■ RECORDS FOR THE TASK:
++++++++++

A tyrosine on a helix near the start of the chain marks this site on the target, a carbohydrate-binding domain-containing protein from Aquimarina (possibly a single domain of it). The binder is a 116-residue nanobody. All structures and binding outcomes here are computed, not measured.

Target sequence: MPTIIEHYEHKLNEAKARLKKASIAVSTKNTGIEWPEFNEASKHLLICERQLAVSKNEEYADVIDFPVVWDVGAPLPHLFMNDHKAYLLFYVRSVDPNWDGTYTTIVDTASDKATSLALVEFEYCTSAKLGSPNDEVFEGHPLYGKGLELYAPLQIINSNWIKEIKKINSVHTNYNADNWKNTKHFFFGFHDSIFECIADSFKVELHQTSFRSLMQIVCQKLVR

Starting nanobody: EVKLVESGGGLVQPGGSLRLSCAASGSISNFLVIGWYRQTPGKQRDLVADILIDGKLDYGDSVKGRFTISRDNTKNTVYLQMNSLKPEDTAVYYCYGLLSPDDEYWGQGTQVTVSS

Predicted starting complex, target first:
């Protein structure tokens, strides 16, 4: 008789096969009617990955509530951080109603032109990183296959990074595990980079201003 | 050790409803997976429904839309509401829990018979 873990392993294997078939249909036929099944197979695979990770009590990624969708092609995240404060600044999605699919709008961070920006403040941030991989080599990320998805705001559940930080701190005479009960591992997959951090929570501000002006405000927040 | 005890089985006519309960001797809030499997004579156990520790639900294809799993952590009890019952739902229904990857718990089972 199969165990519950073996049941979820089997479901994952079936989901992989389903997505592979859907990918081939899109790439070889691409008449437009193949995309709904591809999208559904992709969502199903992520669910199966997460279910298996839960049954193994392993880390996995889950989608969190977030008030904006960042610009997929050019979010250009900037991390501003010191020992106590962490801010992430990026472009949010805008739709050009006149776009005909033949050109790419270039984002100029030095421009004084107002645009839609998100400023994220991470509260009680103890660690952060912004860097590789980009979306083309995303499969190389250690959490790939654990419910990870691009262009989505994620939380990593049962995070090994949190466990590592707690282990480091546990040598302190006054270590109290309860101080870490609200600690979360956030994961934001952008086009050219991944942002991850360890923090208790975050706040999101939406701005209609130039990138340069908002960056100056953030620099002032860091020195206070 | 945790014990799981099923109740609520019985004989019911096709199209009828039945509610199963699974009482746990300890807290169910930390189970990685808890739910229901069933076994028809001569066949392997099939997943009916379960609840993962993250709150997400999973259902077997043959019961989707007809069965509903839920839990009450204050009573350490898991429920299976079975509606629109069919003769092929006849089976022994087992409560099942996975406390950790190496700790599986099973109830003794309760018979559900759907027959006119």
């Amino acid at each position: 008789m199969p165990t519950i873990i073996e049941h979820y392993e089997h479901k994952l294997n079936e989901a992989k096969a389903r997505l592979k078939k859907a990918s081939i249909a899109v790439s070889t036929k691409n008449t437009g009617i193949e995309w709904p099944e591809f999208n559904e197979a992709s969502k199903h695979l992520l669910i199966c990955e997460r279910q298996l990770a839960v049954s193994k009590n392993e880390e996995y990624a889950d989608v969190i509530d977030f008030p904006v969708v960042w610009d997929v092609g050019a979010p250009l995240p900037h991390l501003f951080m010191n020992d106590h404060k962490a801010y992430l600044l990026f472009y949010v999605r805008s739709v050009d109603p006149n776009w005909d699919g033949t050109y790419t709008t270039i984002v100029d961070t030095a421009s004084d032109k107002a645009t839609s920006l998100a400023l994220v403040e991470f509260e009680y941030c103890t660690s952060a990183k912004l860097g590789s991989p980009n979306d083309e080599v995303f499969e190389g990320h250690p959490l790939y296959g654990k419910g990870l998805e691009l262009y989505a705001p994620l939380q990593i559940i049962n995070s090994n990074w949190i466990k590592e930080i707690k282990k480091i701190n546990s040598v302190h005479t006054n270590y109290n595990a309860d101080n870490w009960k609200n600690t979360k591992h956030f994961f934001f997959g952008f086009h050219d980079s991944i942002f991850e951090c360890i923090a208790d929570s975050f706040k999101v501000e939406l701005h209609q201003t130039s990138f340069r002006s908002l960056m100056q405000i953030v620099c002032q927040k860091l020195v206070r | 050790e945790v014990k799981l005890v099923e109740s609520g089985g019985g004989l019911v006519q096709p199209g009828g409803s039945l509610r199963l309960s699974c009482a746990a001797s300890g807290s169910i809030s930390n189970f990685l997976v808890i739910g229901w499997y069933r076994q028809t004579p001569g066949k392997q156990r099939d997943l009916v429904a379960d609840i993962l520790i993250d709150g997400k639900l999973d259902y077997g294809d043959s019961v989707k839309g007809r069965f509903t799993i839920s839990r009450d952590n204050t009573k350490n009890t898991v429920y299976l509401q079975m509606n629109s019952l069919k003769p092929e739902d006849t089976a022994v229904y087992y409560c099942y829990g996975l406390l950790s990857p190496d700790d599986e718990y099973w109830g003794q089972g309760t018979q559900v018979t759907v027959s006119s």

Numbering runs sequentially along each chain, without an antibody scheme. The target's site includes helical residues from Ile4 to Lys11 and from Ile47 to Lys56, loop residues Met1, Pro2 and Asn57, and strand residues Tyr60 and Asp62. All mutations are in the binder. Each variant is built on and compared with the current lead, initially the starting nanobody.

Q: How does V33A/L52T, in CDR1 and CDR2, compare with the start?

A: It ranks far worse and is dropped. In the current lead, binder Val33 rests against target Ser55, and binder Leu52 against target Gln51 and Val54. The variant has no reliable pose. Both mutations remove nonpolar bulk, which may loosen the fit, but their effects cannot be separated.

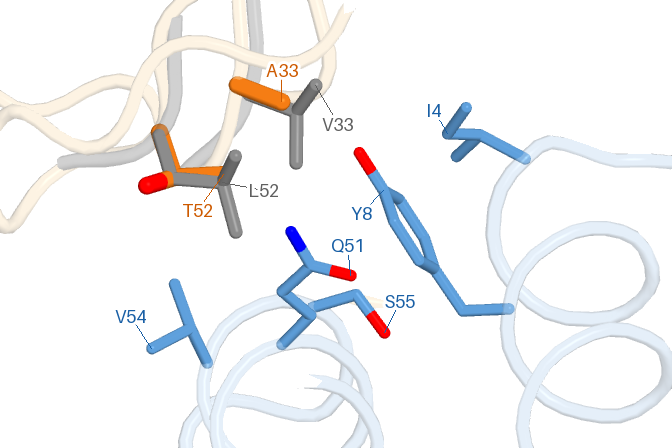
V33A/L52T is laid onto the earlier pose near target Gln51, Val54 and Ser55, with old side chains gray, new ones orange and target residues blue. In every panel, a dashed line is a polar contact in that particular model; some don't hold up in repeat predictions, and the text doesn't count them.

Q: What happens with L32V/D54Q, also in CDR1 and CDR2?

++++++++++

■ DIRECTIONS FOR THIS TASK:
Copy the data word for word, no pictures.

■ SOLUTION TO THIS TASK:
A tyrosine on a helix near the start of the chain marks this site on the target, a carbohydrate-binding domain-containing protein from Aquimarina (possibly a single domain of it). The binder is a 116-residue nanobody. All structures and binding outcomes here are computed, not measured.

Target sequence: MPTIIEHYEHKLNEAKARLKKASIAVSTKNTGIEWPEFNEASKHLLICERQLAVSKNEEYADVIDFPVVWDVGAPLPHLFMNDHKAYLLFYVRSVDPNWDGTYTTIVDTASDKATSLALVEFEYCTSAKLGSPNDEVFEGHPLYGKGLELYAPLQIINSNWIKEIKKINSVHTNYNADNWKNTKHFFFGFHDSIFECIADSFKVELHQTSFRSLMQIVCQKLVR

Starting nanobody: EVKLVESGGGLVQPGGSLRLSCAASGSISNFLVIGWYRQTPGKQRDLVADILIDGKLDYGDSVKGRFTISRDNTKNTVYLQMNSLKPEDTAVYYCYGLLSPDDEYWGQGTQVTVSS

Predicted starting complex, target first:
């Protein structure tokens, strides 16, 4: 008789096969009617990955509530951080109603032109990183296959990074595990980079201003 | 050790409803997976429904839309509401829990018979 873990392993294997078939249909036929099944197979695979990770009590990624969708092609995240404060600044999605699919709008961070920006403040941030991989080599990320998805705001559940930080701190005479009960591992997959951090929570501000002006405000927040 | 005890089985006519309960001797809030499997004579156990520790639900294809799993952590009890019952739902229904990857718990089972 199969165990519950073996049941979820089997479901994952079936989901992989389903997505592979859907990918081939899109790439070889691409008449437009193949995309709904591809999208559904992709969502199903992520669910199966997460279910298996839960049954193994392993880390996995889950989608969190977030008030904006960042610009997929050019979010250009900037991390501003010191020992106590962490801010992430990026472009949010805008739709050009006149776009005909033949050109790419270039984002100029030095421009004084107002645009839609998100400023994220991470509260009680103890660690952060912004860097590789980009979306083309995303499969190389250690959490790939654990419910990870691009262009989505994620939380990593049962995070090994949190466990590592707690282990480091546990040598302190006054270590109290309860101080870490609200600690979360956030994961934001952008086009050219991944942002991850360890923090208790975050706040999101939406701005209609130039990138340069908002960056100056953030620099002032860091020195206070 | 945790014990799981099923109740609520019985004989019911096709199209009828039945509610199963699974009482746990300890807290169910930390189970990685808890739910229901069933076994028809001569066949392997099939997943009916379960609840993962993250709150997400999973259902077997043959019961989707007809069965509903839920839990009450204050009573350490898991429920299976079975509606629109069919003769092929006849089976022994087992409560099942996975406390950790190496700790599986099973109830003794309760018979559900759907027959006119």
């Amino acid at each position: 008789m199969p165990t519950i873990i073996e049941h979820y392993e089997h479901k994952l294997n079936e989901a992989k096969a389903r997505l592979k078939k859907a990918s081939i249909a899109v790439s070889t036929k691409n008449t437009g009617i193949e995309w709904p099944e591809f999208n559904e197979a992709s969502k199903h695979l992520l669910i199966c990955e997460r279910q298996l990770a839960v049954s193994k009590n392993e880390e996995y990624a889950d989608v969190i509530d977030f008030p904006v969708v960042w610009d997929v092609g050019a979010p250009l995240p900037h991390l501003f951080m010191n020992d106590h404060k962490a801010y992430l600044l990026f472009y949010v999605r805008s739709v050009d109603p006149n776009w005909d699919g033949t050109y790419t709008t270039i984002v100029d961070t030095a421009s004084d032109k107002a645009t839609s920006l998100a400023l994220v403040e991470f509260e009680y941030c103890t660690s952060a990183k912004l860097g590789s991989p980009n979306d083309e080599v995303f499969e190389g990320h250690p959490l790939y296959g654990k419910g990870l998805e691009l262009y989505a705001p994620l939380q990593i559940i049962n995070s090994n990074w949190i466990k590592e930080i707690k282990k480091i701190n546990s040598v302190h005479t006054n270590y109290n595990a309860d101080n870490w009960k609200n600690t979360k591992h956030f994961f934001f997959g952008f086009h050219d980079s991944i942002f991850e951090c360890i923090a208790d929570s975050f706040k999101v501000e939406l701005h209609q201003t130039s990138f340069r002006s908002l960056m100056q405000i953030v620099c002032q927040k860091l020195v206070r | 050790e945790v014990k799981l005890v099923e109740s609520g089985g019985g004989l019911v006519q096709p199209g009828g409803s039945l509610r199963l309960s699974c009482a746990a001797s300890g807290s169910i809030s930390n189970f990685l997976v808890i739910g229901w499997y069933r076994q028809t004579p001569g066949k392997q156990r099939d997943l009916v429904a379960d609840i993962l520790i993250d709150g997400k639900l999973d259902y077997g294809d043959s019961v989707k839309g007809r069965f509903t799993i839920s839990r009450d952590n204050t009573k350490n009890t898991v429920y299976l509401q079975m509606n629109s019952l069919k003769p092929e739902d006849t089976a022994v229904y087992y409560c099942y829990g996975l406390l950790s990857p190496d700790d599986e718990y099973w109830g003794q089972g309760t018979q559900v018979t759907v027959s006119s």

Numbering runs sequentially along each chain, without an antibody scheme. The target's site includes helical residues from Ile4 to Lys11 and from Ile47 to Lys56, loop residues Met1, Pro2 and Asn57, and strand residues Tyr60 and Asp62. All mutations are in the binder. Each variant is built on and compared with the current lead, initially the starting nanobody.

Q: How does V33A/L52T, in CDR1 and CDR2, compare with the start?

A: It ranks far worse and is dropped. In the current lead, binder Val33 rests against target Ser55, and binder Leu52 against target Gln51 and Val54. The variant has no reliable pose. Both mutations remove nonpolar bulk, which may loosen the fit, but their effects cannot be separated.

V33A/L52T is laid onto the earlier pose near target Gln51, Val54 and Ser55, with old side chains gray, new ones orange and target residues blue. In every panel, a dashed line is a polar contact in that particular model; some don't hold up in repeat predictions, and the text doesn't count them.

Q: What happens with L32V/D54Q, also in CDR1 and CDR2?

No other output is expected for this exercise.